(Exercise details) Return, exactly and in full, the lines of the records below starting at the one with "Binder A103->P with" and ending at the one with "## CDR2 and the target helices", and no other lines.

(Data excerpts)
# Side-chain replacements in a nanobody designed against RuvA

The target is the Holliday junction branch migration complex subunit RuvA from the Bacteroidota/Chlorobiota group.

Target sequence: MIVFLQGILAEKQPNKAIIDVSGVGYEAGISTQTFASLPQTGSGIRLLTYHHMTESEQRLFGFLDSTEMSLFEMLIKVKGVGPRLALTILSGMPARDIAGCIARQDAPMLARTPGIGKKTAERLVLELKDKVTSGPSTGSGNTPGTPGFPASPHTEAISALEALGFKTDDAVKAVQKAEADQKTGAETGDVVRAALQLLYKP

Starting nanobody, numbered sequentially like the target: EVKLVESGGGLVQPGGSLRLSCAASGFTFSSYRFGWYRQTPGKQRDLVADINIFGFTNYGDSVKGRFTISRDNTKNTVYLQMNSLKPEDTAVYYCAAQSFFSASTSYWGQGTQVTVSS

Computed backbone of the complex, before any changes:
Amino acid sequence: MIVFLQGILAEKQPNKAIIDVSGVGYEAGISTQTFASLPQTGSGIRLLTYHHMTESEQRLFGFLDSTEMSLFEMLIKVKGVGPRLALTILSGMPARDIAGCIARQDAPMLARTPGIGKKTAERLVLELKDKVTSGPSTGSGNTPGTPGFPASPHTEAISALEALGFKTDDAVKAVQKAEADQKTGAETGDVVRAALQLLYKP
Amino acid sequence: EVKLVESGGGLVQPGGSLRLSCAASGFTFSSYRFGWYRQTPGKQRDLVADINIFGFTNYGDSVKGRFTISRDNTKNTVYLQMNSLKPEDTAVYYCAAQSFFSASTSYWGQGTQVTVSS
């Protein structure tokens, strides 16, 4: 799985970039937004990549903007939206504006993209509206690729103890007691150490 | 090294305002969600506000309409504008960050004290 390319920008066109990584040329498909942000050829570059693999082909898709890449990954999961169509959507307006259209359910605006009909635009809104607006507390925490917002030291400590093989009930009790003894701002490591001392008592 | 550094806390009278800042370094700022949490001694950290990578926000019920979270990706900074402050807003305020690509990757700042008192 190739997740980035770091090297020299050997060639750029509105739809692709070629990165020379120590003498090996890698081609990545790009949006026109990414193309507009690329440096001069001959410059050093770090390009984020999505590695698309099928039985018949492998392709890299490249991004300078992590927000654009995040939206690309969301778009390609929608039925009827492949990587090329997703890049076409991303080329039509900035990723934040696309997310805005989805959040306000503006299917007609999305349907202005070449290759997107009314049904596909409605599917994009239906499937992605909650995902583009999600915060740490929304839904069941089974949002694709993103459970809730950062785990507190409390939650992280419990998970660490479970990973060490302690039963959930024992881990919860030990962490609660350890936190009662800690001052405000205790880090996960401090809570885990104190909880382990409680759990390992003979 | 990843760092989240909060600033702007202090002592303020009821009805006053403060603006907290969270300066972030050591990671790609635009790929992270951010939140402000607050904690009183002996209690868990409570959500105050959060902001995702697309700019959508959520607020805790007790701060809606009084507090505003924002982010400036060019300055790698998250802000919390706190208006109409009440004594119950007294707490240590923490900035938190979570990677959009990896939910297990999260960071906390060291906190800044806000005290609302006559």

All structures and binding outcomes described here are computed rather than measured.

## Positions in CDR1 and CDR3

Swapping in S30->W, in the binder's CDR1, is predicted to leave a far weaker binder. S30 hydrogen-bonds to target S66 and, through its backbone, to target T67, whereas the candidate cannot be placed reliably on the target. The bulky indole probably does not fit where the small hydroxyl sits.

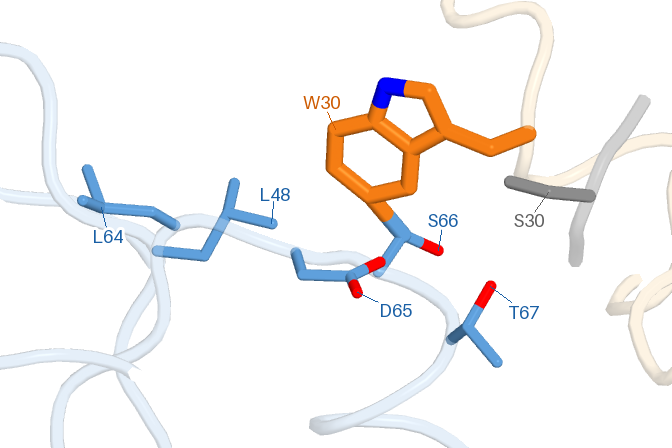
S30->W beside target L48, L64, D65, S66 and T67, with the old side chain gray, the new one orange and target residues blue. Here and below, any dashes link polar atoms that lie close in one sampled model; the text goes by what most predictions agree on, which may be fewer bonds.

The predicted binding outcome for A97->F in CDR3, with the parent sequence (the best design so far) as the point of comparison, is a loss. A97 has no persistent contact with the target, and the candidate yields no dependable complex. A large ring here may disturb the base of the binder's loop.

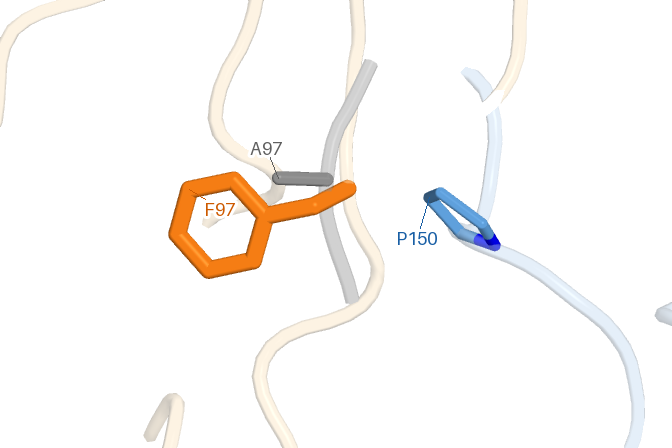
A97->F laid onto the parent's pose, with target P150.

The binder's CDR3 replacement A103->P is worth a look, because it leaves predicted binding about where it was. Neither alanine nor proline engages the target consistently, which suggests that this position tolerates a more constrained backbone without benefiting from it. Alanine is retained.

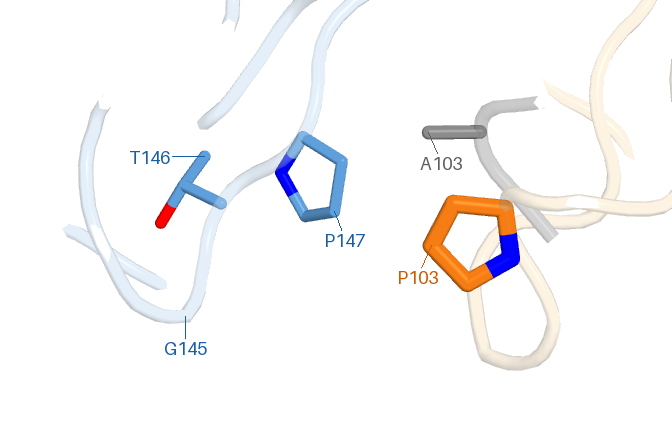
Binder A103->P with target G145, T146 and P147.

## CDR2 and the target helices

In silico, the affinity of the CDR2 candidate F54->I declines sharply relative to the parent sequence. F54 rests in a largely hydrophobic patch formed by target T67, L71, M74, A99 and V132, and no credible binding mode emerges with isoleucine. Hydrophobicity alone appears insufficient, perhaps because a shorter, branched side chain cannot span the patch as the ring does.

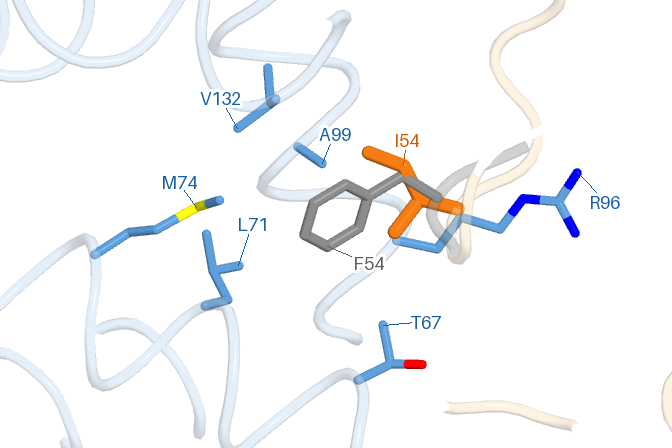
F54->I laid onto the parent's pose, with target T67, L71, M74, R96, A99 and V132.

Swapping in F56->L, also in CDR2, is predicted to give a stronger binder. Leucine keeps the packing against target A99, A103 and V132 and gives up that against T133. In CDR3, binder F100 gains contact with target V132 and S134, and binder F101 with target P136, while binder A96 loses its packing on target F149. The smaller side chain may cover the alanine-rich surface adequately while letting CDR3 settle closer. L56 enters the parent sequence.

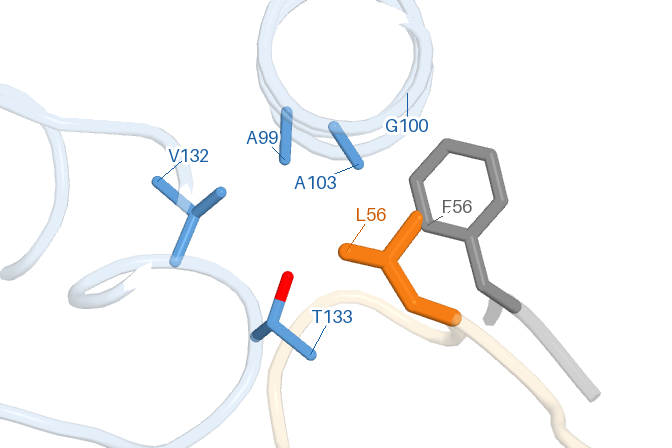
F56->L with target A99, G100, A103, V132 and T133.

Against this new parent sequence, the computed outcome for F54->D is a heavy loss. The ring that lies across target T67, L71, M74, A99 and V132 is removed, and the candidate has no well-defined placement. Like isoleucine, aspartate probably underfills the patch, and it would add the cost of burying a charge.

(Written response)
Binder A103->P with target G145, T146 and P147.

## CDR2 and the target helices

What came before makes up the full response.